Return each line of the data below that contains the string "computed".

---+---

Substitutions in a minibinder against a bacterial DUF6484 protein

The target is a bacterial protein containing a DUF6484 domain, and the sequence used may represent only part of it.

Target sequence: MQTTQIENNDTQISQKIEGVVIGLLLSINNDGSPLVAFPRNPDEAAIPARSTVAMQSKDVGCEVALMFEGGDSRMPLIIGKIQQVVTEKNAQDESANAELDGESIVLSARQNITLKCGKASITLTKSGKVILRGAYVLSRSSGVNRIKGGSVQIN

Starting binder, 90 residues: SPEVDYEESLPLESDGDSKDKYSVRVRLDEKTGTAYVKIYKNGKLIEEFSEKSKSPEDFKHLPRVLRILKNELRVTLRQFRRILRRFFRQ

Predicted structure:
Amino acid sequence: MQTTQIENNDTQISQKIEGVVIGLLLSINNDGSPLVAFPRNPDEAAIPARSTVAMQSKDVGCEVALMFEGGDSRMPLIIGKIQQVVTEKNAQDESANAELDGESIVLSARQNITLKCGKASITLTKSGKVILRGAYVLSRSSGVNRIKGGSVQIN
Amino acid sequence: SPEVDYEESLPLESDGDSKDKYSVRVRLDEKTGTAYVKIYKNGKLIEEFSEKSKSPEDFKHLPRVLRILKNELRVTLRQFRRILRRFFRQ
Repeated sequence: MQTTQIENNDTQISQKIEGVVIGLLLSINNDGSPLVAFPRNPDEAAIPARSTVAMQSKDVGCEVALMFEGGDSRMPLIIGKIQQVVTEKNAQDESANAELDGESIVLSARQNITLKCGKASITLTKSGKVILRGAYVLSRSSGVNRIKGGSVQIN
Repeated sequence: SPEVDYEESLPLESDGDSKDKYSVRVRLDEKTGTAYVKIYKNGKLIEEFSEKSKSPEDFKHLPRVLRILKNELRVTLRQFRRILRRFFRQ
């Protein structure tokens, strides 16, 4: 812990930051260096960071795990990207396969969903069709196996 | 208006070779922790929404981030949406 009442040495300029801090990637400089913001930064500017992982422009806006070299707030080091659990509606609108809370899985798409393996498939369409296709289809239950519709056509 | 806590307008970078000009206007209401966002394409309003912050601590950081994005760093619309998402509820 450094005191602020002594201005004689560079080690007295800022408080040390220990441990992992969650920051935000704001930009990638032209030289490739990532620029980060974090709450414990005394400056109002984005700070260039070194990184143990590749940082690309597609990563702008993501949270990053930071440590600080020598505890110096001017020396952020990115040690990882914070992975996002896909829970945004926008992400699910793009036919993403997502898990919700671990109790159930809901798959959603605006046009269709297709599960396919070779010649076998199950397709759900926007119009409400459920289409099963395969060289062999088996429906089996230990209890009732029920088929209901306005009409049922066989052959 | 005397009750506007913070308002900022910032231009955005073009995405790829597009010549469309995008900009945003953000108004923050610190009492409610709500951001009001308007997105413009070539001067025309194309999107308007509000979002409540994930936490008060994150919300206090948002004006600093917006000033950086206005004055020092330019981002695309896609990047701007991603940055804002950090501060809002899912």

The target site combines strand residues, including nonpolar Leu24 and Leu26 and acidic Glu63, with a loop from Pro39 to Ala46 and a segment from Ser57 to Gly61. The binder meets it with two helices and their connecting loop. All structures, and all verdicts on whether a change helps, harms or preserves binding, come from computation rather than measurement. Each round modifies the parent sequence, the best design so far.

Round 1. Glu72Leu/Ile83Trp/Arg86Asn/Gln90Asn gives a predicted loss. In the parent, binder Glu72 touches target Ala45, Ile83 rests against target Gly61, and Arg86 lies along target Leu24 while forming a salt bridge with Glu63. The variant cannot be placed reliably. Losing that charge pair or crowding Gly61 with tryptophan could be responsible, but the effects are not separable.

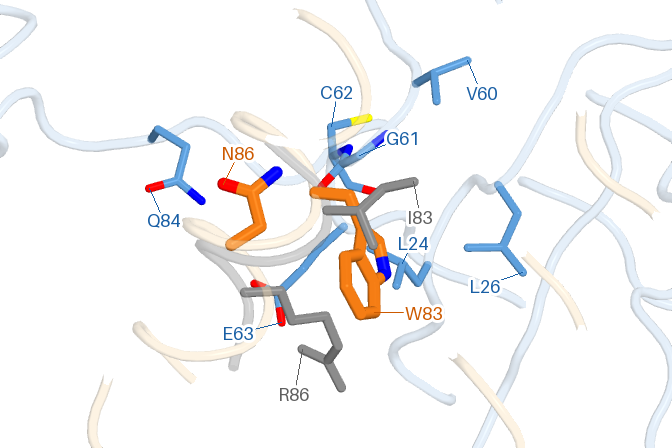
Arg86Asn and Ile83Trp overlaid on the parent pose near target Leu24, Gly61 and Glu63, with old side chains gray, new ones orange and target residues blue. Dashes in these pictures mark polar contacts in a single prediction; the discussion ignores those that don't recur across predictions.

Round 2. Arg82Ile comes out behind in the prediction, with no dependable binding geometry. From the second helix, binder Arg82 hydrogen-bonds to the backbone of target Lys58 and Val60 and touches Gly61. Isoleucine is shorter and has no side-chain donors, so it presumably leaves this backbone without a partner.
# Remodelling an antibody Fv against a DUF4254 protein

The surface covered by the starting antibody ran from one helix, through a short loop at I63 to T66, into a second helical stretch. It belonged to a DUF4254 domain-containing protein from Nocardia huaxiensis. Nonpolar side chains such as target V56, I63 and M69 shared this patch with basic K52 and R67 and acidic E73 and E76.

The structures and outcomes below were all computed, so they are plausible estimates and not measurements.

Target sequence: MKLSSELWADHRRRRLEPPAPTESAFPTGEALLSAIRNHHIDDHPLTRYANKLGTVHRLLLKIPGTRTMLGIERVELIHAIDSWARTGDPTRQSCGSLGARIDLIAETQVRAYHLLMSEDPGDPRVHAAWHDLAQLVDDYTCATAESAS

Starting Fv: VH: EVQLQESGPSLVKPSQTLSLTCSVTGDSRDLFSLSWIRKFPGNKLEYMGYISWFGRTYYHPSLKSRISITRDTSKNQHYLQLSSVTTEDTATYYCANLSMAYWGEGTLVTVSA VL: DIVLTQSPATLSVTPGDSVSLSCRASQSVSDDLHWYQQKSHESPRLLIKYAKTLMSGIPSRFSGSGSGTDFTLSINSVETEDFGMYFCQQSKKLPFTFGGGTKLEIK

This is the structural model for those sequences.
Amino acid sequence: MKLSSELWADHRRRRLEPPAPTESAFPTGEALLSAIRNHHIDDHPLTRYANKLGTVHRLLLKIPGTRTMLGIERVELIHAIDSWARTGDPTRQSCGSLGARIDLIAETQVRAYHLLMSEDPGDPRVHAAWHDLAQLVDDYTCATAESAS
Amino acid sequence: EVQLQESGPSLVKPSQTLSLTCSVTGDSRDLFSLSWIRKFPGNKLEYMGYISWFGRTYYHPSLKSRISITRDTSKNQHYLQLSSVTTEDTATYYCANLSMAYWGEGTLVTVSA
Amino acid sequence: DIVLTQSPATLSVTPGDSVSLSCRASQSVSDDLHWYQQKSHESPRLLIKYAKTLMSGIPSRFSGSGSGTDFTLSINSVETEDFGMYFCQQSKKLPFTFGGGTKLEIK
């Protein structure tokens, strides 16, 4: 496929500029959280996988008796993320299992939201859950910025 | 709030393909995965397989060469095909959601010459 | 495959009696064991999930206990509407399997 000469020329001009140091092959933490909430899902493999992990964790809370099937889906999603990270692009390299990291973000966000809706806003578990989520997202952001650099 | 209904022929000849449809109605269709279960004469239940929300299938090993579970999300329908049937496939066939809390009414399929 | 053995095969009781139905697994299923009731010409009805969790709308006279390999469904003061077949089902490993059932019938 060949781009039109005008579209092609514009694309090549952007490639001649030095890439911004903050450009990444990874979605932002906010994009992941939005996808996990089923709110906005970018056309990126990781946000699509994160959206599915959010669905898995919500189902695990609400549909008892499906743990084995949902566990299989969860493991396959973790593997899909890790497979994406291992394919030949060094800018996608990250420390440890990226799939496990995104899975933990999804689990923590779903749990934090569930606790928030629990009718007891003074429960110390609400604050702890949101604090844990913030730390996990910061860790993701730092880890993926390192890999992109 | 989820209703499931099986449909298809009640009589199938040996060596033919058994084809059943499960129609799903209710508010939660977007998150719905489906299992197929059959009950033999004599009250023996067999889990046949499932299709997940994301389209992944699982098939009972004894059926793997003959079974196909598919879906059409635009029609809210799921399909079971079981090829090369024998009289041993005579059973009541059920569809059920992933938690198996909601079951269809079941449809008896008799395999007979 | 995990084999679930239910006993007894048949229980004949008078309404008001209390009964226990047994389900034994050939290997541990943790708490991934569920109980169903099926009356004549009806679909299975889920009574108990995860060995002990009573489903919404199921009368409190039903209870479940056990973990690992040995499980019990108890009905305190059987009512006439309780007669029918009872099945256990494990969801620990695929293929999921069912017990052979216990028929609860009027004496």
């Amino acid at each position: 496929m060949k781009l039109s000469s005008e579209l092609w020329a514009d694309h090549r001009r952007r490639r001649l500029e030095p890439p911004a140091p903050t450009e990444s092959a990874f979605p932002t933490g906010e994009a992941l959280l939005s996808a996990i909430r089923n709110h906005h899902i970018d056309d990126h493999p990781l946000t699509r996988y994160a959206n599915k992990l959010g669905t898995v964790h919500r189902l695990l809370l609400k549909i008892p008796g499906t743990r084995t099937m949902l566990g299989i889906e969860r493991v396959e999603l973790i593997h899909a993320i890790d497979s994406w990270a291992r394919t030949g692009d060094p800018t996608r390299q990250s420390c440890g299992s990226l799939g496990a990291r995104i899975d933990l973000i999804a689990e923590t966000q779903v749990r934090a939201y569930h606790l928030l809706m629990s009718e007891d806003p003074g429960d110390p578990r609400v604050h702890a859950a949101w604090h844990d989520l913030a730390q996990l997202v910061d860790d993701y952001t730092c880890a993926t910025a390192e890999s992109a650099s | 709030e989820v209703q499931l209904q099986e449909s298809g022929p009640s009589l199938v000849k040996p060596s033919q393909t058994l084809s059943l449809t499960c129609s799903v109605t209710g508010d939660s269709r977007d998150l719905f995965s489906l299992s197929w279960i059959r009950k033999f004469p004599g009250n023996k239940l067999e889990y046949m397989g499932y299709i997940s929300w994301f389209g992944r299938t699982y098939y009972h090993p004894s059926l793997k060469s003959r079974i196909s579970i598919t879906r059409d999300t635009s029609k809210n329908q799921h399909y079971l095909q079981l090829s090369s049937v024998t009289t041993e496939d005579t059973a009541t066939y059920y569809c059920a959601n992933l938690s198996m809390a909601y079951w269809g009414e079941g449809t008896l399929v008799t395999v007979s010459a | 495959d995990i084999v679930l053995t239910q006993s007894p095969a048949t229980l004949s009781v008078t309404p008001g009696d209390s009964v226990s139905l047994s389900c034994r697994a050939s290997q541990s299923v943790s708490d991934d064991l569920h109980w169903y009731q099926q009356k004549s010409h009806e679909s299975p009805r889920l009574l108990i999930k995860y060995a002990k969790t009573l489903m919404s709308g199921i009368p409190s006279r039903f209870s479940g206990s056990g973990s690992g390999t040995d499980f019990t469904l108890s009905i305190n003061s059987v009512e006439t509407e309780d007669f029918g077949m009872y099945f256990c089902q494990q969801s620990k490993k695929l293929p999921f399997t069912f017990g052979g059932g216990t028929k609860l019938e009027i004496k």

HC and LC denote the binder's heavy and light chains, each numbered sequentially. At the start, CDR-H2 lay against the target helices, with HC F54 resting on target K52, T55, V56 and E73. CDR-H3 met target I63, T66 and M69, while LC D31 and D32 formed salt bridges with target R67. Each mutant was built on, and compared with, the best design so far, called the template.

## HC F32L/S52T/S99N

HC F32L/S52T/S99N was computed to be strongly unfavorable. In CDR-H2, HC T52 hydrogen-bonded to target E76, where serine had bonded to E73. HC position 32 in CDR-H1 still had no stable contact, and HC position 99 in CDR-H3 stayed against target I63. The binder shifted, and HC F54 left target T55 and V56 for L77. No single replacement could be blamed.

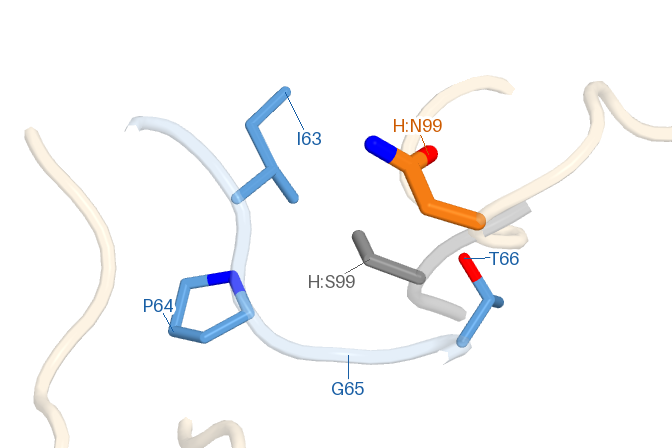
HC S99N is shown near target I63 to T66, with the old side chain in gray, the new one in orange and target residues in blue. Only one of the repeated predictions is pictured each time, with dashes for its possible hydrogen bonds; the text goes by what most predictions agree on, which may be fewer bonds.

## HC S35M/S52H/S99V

---+---

» ANSWER TO THE EXERCISE
The structures and outcomes below were all computed, so they are plausible estimates and not measurements.
HC F32L/S52T/S99N was computed to be strongly unfavorable. In CDR-H2, HC T52 hydrogen-bonded to target E76, where serine had bonded to E73. HC position 32 in CDR-H1 still had no stable contact, and HC position 99 in CDR-H3 stayed against target I63. The binder shifted, and HC F54 left target T55 and V56 for L77. No single replacement could be blamed.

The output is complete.